- **What the task requires**:
Return, exactly and in full, the lines of the records below starting at the one with "Y21A laid onto" and ending at the one with "Round 3 introduced", and no other lines.

################

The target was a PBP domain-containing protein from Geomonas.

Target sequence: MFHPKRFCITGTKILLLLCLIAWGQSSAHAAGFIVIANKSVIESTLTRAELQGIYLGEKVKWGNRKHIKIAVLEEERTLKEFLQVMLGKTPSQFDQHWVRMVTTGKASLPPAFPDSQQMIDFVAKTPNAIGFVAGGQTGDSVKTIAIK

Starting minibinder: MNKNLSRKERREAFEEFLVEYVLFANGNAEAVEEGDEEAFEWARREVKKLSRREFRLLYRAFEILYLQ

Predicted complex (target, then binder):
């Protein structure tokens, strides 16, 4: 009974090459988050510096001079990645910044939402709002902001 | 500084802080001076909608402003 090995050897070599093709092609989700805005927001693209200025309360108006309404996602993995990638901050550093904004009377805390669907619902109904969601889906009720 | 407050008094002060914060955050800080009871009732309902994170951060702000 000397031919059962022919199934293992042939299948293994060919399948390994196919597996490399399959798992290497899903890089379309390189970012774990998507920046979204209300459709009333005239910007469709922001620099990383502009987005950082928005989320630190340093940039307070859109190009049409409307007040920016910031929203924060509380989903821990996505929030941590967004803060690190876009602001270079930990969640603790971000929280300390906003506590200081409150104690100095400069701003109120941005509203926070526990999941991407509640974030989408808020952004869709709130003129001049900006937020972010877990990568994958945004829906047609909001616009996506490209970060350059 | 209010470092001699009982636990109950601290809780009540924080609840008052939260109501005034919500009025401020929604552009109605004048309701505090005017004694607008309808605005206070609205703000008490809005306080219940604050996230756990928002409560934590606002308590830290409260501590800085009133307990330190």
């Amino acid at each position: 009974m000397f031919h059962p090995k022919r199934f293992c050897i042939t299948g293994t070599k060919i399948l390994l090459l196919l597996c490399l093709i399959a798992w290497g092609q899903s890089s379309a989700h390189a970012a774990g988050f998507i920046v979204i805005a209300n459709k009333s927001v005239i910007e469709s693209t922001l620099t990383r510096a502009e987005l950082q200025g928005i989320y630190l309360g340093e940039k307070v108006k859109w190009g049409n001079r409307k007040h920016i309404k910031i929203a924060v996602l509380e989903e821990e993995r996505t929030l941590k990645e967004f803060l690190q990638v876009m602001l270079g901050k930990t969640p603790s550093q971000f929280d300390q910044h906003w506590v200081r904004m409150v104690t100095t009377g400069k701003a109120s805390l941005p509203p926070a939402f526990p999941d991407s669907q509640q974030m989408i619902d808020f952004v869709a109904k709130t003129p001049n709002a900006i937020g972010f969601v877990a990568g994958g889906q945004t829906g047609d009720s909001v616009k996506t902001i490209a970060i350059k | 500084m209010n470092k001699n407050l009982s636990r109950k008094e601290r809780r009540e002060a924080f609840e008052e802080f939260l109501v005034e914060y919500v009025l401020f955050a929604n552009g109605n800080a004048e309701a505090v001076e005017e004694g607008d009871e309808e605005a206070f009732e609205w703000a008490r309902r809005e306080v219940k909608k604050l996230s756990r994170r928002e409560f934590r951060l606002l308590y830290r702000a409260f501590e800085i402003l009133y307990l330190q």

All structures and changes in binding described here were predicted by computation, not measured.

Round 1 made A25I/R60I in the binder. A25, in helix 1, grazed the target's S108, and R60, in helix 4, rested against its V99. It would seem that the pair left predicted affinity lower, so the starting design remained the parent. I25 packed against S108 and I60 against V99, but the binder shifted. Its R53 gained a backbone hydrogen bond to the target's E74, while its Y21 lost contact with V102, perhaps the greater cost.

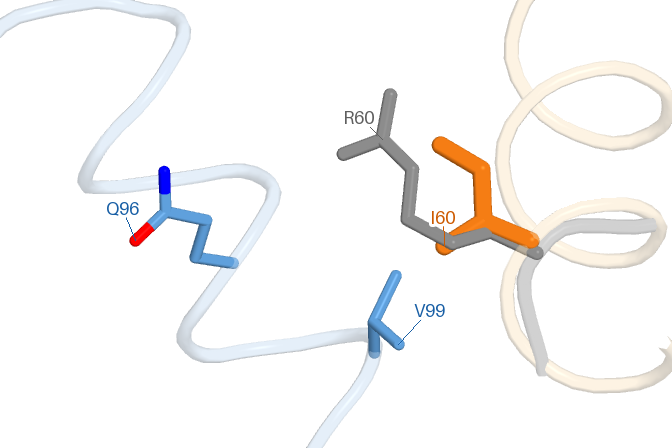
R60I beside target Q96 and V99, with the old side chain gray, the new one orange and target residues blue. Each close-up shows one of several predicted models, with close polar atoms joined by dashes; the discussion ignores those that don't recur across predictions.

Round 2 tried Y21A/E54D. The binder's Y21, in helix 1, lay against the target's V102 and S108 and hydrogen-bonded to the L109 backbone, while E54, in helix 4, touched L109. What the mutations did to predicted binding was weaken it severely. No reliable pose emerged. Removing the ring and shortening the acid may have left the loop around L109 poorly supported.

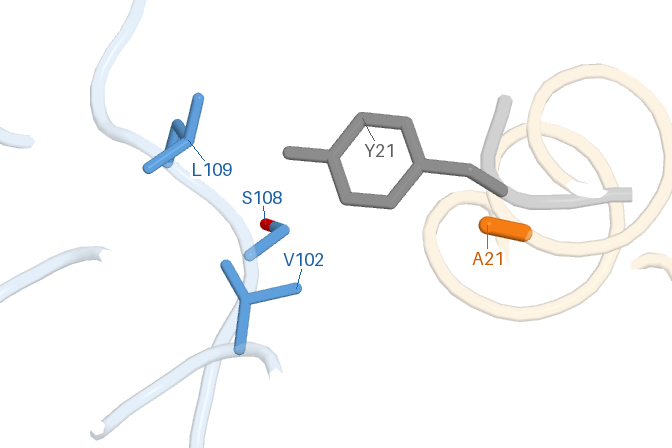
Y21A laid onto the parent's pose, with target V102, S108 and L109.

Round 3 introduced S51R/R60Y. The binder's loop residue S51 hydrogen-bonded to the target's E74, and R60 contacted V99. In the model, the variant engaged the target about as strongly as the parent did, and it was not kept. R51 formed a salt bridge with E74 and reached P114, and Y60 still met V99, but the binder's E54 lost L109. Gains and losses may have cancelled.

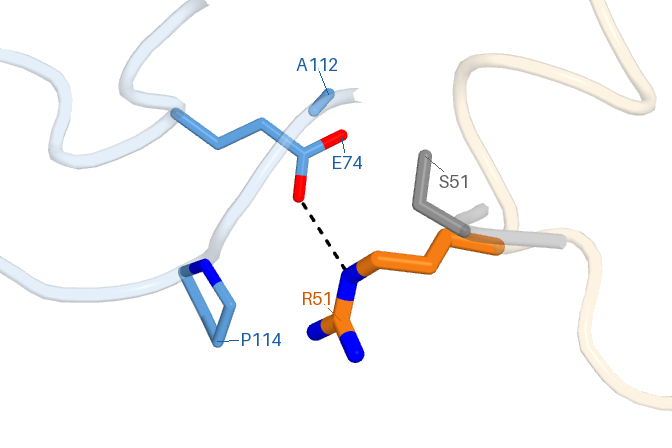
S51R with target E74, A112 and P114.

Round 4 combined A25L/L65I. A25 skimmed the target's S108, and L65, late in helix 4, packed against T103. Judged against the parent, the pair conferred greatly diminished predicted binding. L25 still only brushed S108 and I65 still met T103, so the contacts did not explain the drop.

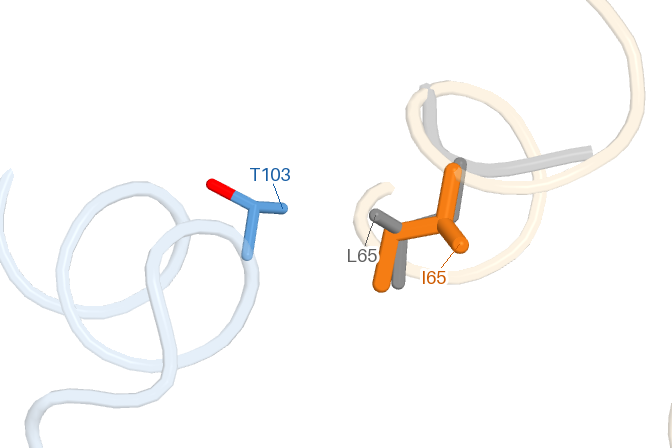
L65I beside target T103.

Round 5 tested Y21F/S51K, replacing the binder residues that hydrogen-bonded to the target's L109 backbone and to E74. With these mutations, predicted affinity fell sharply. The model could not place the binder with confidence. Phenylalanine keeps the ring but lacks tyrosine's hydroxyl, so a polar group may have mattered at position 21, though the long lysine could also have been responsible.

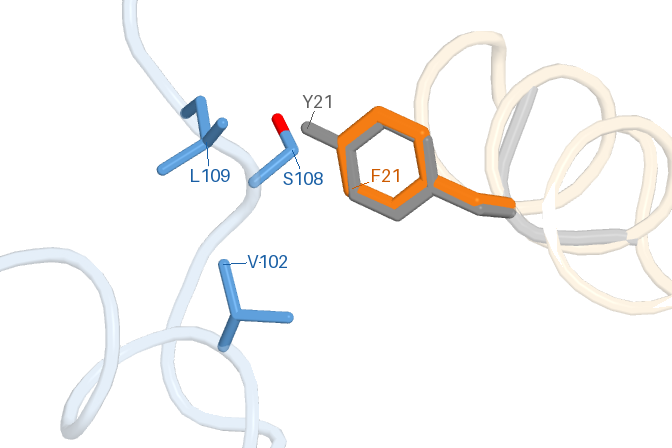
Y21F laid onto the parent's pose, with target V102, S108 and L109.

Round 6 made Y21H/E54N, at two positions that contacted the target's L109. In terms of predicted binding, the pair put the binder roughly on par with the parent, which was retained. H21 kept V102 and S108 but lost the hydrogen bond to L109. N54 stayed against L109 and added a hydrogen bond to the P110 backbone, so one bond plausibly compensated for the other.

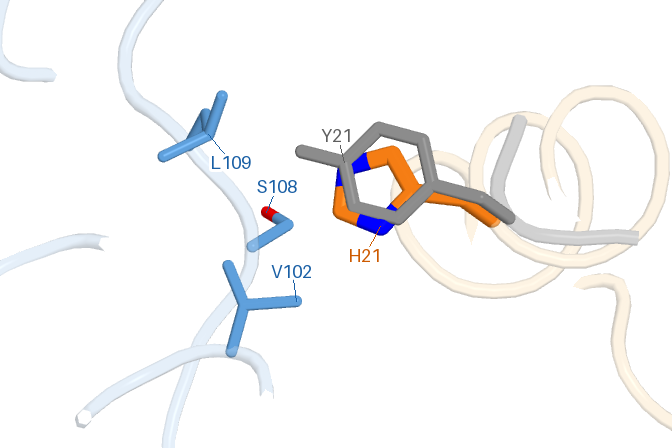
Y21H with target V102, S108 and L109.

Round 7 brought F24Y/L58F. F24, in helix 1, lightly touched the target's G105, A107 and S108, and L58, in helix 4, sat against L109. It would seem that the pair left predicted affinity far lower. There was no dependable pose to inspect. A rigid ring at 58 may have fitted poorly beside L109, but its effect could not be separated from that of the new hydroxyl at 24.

################

- **Exercise response**:
Y21A laid onto the parent's pose, with target V102, S108 and L109.

Round 3 introduced S51R/R60Y. The binder's loop residue S51 hydrogen-bonded to the target's E74, and R60 contacted V99. In the model, the variant engaged the target about as strongly as the parent did, and it was not kept. R51 formed a salt bridge with E74 and reached P114, and Y60 still met V99, but the binder's E54 lost L109. Gains and losses may have cancelled.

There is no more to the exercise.